Records contained in a dataset
****************************************

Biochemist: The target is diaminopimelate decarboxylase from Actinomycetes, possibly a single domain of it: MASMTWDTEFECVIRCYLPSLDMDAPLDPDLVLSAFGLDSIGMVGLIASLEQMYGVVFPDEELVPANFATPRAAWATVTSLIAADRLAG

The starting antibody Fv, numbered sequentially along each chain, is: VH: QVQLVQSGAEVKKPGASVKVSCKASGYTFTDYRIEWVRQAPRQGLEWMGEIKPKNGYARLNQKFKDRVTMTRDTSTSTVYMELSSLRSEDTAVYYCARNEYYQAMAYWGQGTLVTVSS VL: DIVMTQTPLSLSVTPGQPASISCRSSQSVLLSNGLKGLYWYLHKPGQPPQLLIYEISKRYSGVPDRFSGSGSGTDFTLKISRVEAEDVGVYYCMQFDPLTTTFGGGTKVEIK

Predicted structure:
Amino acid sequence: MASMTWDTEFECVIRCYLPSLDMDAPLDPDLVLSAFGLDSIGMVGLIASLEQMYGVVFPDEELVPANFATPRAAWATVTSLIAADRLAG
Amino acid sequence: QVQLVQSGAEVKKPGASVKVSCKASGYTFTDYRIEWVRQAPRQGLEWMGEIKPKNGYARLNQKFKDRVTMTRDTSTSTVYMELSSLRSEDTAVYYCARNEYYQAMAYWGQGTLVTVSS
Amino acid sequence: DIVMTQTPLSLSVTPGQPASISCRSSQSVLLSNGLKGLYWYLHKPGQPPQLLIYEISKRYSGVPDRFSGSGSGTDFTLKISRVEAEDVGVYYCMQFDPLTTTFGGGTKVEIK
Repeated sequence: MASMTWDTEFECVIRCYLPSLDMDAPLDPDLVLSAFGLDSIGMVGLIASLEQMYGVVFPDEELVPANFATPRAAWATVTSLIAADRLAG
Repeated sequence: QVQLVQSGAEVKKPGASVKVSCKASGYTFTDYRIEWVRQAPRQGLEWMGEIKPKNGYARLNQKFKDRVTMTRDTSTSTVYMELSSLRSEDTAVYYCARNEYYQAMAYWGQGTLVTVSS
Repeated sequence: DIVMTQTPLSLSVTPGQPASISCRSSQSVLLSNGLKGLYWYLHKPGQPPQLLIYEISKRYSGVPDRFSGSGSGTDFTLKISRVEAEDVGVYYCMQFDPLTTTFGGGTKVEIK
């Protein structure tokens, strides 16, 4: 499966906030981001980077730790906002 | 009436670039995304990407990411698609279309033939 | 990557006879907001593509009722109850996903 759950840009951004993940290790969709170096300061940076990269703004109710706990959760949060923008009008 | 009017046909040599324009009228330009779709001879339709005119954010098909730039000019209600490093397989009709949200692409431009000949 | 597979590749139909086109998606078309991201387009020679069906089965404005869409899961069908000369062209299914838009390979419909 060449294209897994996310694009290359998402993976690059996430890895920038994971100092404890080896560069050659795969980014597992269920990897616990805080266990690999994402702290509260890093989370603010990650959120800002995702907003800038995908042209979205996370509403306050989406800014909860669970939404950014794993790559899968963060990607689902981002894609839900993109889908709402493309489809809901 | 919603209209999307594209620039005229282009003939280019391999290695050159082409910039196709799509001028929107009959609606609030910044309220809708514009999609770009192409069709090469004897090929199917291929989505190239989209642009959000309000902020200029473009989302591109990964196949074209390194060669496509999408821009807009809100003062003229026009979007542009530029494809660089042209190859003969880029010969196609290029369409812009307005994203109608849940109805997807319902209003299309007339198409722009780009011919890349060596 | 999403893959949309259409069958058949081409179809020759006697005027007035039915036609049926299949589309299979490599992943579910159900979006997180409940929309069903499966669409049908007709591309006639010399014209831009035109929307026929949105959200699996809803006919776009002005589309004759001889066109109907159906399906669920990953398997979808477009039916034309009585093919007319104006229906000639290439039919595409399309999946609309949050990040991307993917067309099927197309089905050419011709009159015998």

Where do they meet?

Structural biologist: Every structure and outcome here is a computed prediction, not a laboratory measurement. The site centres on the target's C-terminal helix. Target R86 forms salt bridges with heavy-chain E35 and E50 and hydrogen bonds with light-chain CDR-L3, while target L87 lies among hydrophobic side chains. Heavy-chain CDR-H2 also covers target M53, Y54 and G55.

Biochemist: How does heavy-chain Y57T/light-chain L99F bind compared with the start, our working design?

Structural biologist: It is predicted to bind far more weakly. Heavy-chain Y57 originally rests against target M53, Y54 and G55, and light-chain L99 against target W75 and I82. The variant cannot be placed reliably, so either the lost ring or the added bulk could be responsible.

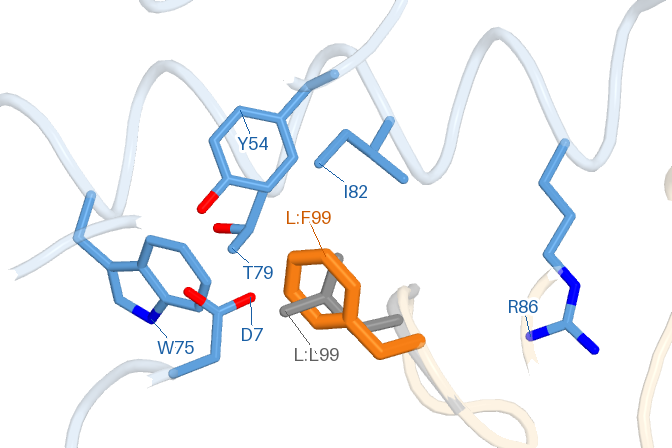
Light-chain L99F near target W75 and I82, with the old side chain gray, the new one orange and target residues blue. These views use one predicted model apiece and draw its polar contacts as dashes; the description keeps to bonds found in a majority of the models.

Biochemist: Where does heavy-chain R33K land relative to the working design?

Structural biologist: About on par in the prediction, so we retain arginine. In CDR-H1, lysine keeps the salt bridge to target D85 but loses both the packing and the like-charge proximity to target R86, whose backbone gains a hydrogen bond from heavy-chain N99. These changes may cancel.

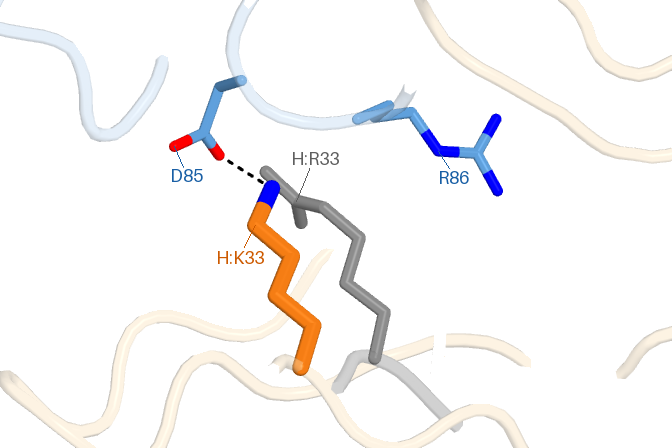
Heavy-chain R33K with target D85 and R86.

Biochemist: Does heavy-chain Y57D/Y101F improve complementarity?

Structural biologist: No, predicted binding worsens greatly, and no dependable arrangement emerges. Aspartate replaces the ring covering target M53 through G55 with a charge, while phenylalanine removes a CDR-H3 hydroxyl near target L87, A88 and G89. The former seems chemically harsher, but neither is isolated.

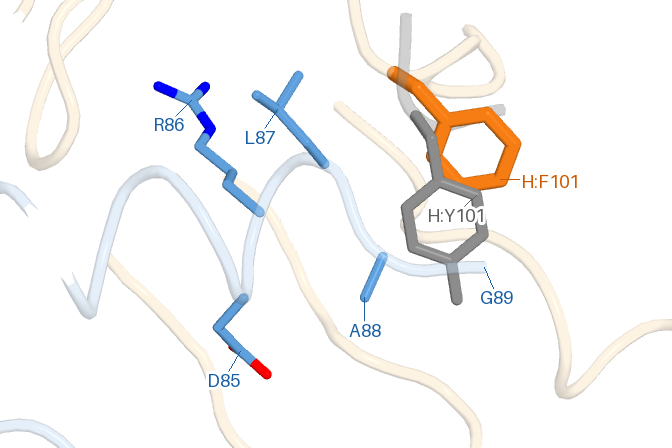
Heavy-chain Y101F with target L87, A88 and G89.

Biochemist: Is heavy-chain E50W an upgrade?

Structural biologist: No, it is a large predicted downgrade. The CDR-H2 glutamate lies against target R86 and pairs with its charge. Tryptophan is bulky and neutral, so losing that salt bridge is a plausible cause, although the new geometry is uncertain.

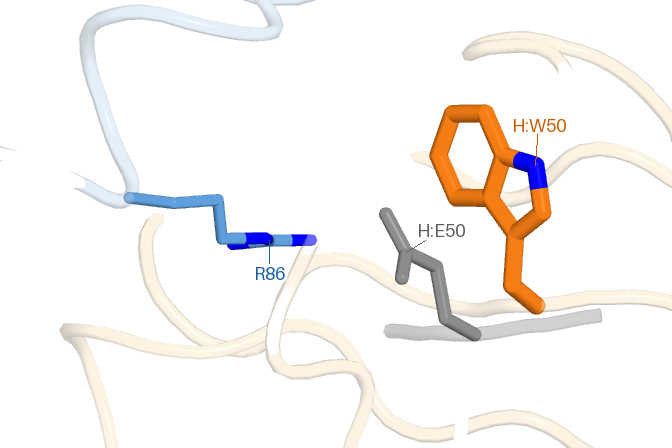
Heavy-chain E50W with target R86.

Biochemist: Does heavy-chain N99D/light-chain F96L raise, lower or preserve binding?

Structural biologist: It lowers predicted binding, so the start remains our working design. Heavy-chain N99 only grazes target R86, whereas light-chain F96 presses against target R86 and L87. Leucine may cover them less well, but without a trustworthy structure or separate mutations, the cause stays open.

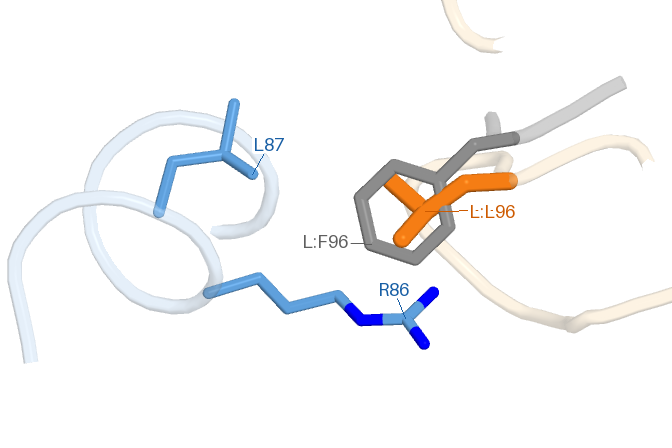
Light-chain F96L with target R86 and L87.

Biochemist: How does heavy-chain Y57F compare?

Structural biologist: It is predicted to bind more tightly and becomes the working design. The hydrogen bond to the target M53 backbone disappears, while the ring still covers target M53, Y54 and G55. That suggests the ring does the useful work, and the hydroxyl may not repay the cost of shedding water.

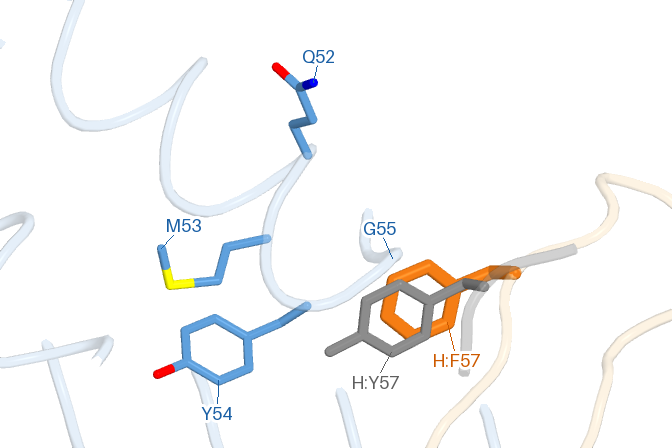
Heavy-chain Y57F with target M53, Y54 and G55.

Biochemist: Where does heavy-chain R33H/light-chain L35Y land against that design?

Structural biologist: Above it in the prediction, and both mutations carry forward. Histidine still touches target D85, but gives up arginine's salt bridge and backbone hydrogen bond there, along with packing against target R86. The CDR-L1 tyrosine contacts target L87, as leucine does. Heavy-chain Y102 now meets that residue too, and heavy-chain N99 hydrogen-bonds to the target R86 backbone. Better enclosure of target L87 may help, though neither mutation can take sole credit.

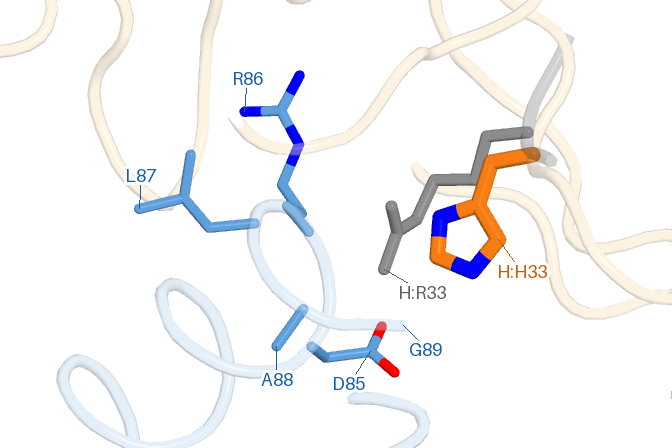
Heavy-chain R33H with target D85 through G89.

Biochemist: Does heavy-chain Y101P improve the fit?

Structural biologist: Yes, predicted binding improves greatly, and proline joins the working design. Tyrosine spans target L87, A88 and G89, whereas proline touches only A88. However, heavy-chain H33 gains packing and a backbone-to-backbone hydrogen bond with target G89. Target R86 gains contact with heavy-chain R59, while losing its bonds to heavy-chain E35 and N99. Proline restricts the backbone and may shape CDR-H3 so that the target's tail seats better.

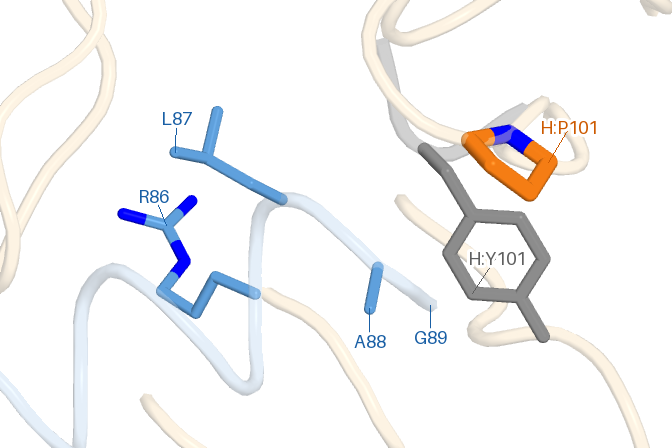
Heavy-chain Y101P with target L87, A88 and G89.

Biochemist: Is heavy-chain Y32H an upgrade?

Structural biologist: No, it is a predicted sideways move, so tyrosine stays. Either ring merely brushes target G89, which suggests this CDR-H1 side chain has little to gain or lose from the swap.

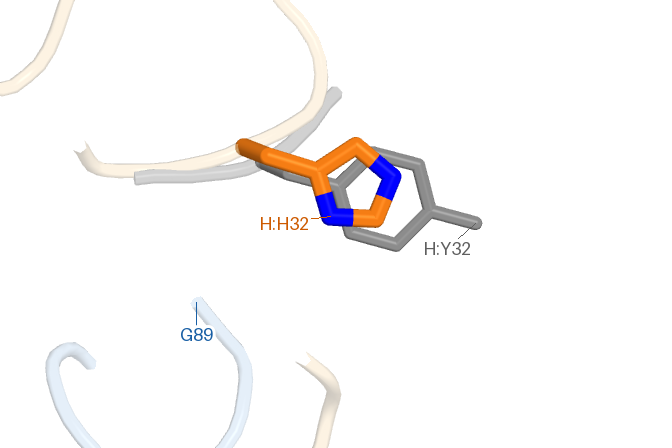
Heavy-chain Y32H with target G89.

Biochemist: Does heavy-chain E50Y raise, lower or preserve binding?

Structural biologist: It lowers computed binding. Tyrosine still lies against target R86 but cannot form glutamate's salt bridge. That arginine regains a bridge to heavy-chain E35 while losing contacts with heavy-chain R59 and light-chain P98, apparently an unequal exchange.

****************************************

What this task involves
Go back to the line containing "Structural biologist: Yes, predicted" and output it and every line after it through the end of the records, exactly, but not the pictures.

Output of the exercise
Structural biologist: Yes, predicted binding improves greatly, and proline joins the working design. Tyrosine spans target L87, A88 and G89, whereas proline touches only A88. However, heavy-chain H33 gains packing and a backbone-to-backbone hydrogen bond with target G89. Target R86 gains contact with heavy-chain R59, while losing its bonds to heavy-chain E35 and N99. Proline restricts the backbone and may shape CDR-H3 so that the target's tail seats better.

Heavy-chain Y101P with target L87, A88 and G89.

Biochemist: Is heavy-chain Y32H an upgrade?

Structural biologist: No, it is a predicted sideways move, so tyrosine stays. Either ring merely brushes target G89, which suggests this CDR-H1 side chain has little to gain or lose from the swap.

Heavy-chain Y32H with target G89.

Biochemist: Does heavy-chain E50Y raise, lower or preserve binding?

Structural biologist: It lowers computed binding. Tyrosine still lies against target R86 but cannot form glutamate's salt bridge. That arginine regains a bridge to heavy-chain E35 while losing contacts with heavy-chain R59 and light-chain P98, apparently an unequal exchange.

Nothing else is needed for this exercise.